Le travail de Vanyda s'inscrit au coeur des évolutions actuelles concernant la bande dessinée. Jean-Paul Gabilliet a parlé, dans un article resté fameux, « d'européanisation de la bande dessinée américaine ». A juste titre, on peut aussi parler de « manga-isation de la production franco-belge ». Jusque dans les années 1990, la BD franco-belge s'est inscrite très fortement dans des genres codifiés et en lien avec la production cinématographique comme le western ou la science-fiction. Sous l'influence notamment de la BD d'auteur japonaise, la bande dessinée franco-belge s'est tournée vers des thèmes plus quotidiens, des récits de vie très empreints de réalité. Il ne faut pas chercher à déterminer quelle est l'influence et qui est l'influencé. On parlera aujourd'hui plus élégamment de métissage mondial. La récompense décernée à L'immeuble d'en face par Publishers Weekly peut aussi se concevoir comme un signe de « destruction des barrières ». Le meilleur manga de l'année est français. Le terme « manga » ne désignerait pas une provenance simplement géographique mais un véritable patrimoine culturel mondial. L'immeuble d'en face est un très bon exemple de ce phénomène. Enfant des années quatre-vingt, Vanyda a grandie sous l'influence manga et japanime. L'immeuble d'en face reprend la construction des bandes dessinées japonaise : noir et blanc, trames en pointillés, pagination épaisse, chapitrage. « C'est cette forme « pavé noir et blanc » qui me convient le mieux. J'ai le temps de développer mon histoire et je peux me permettre d'utiliser des pages pour dessiner des moments anodins comme dans le manga » explique Vanyda à Arte. A cette construction influencée nippon, il faut rajouter un contenu, une culture et un mode de vie issus du quotidien français et notamment de Lille, L'immeuble d'en face se déroulant dans la métropole lilloise. On avait pu apercevoir la gare Lille Flandres dans l'Année du dragon. Dans l'Immeuble d'en face, on nous parle parfois du Biplan, des universités Lille I, II et III. Les nordistes apprécieront cette proximité supplémentaire.
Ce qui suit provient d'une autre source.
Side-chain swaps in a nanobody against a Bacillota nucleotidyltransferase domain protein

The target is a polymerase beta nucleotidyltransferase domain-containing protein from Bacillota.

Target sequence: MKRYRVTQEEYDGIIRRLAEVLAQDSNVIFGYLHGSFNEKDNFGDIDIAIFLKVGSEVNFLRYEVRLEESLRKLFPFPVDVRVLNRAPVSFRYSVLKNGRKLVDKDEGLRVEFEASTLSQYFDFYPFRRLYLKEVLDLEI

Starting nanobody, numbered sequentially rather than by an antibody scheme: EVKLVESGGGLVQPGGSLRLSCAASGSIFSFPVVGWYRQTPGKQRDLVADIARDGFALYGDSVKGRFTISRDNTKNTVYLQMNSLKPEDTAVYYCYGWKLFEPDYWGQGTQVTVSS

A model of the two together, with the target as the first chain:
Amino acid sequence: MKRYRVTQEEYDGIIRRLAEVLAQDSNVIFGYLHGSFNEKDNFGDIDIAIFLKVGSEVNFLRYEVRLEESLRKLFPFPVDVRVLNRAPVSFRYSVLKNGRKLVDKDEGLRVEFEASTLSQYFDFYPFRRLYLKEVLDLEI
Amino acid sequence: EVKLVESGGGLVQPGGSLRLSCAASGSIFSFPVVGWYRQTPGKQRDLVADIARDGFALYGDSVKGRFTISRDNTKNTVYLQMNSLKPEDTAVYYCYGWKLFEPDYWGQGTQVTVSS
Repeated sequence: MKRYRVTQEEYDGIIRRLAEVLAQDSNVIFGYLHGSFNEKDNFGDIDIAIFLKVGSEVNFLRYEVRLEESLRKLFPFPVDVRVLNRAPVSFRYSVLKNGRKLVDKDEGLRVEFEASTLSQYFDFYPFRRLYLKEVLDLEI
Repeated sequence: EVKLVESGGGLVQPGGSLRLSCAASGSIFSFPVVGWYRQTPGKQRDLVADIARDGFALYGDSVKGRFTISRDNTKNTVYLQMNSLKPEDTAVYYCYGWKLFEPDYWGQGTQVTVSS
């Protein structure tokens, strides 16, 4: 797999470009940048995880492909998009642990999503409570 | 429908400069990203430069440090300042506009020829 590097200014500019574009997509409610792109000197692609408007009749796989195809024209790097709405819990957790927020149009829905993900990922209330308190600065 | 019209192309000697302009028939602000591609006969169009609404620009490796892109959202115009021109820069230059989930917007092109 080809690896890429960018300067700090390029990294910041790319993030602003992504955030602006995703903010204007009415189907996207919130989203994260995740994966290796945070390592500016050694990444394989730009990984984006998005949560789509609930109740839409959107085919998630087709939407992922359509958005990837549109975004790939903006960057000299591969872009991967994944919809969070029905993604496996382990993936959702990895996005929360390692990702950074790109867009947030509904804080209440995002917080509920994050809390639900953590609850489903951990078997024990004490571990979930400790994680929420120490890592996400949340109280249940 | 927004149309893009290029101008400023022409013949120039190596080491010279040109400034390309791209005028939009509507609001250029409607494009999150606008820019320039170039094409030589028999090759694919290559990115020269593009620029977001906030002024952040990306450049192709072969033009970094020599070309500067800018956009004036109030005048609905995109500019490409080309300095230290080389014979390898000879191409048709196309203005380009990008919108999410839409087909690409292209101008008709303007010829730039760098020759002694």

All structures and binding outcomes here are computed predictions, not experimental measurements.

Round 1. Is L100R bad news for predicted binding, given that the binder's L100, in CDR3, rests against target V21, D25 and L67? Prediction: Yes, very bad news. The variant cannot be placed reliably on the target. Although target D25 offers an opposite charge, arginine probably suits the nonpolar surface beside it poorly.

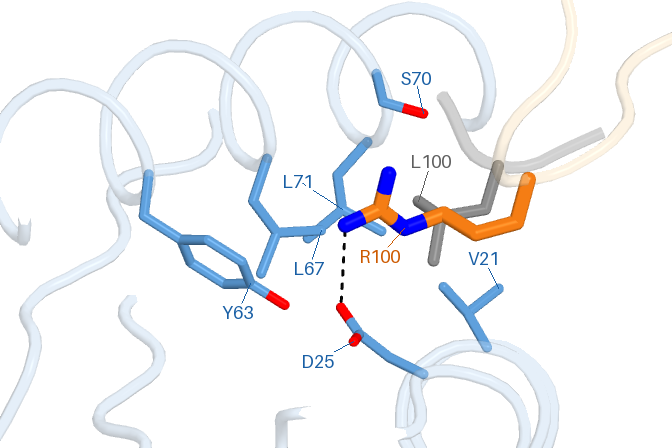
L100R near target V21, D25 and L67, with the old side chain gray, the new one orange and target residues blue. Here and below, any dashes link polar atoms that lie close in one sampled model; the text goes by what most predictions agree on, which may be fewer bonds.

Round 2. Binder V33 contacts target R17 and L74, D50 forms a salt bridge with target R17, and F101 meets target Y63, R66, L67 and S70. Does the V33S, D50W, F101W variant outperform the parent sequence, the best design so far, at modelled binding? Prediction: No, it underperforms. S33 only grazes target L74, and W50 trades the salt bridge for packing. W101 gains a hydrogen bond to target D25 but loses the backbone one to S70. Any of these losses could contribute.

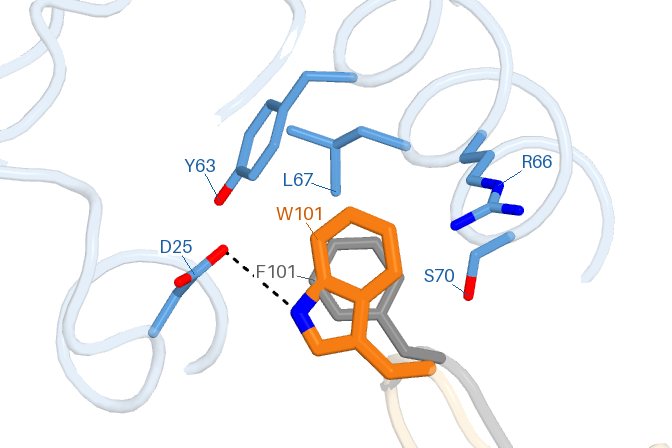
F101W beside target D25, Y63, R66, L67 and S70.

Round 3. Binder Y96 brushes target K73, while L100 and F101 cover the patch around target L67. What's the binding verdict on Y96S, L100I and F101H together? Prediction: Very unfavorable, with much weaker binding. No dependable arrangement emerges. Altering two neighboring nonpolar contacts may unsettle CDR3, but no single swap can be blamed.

L'immeuble d'en face, c'est la quintessence du genre quotidien : observer les personnages, sans les juger, se délecter des relations qui se lient et se délient. L'immeuble d'en face est un récit plein d'humanité et de tendresse, dont l'inventivité narrative ne cesse de surprendre et de passionner. Vanyda s'annonce être une future "grande" de la bande dessinée. On attend son prochain album, publié chez Kana Dargaud avec une très grande impatience.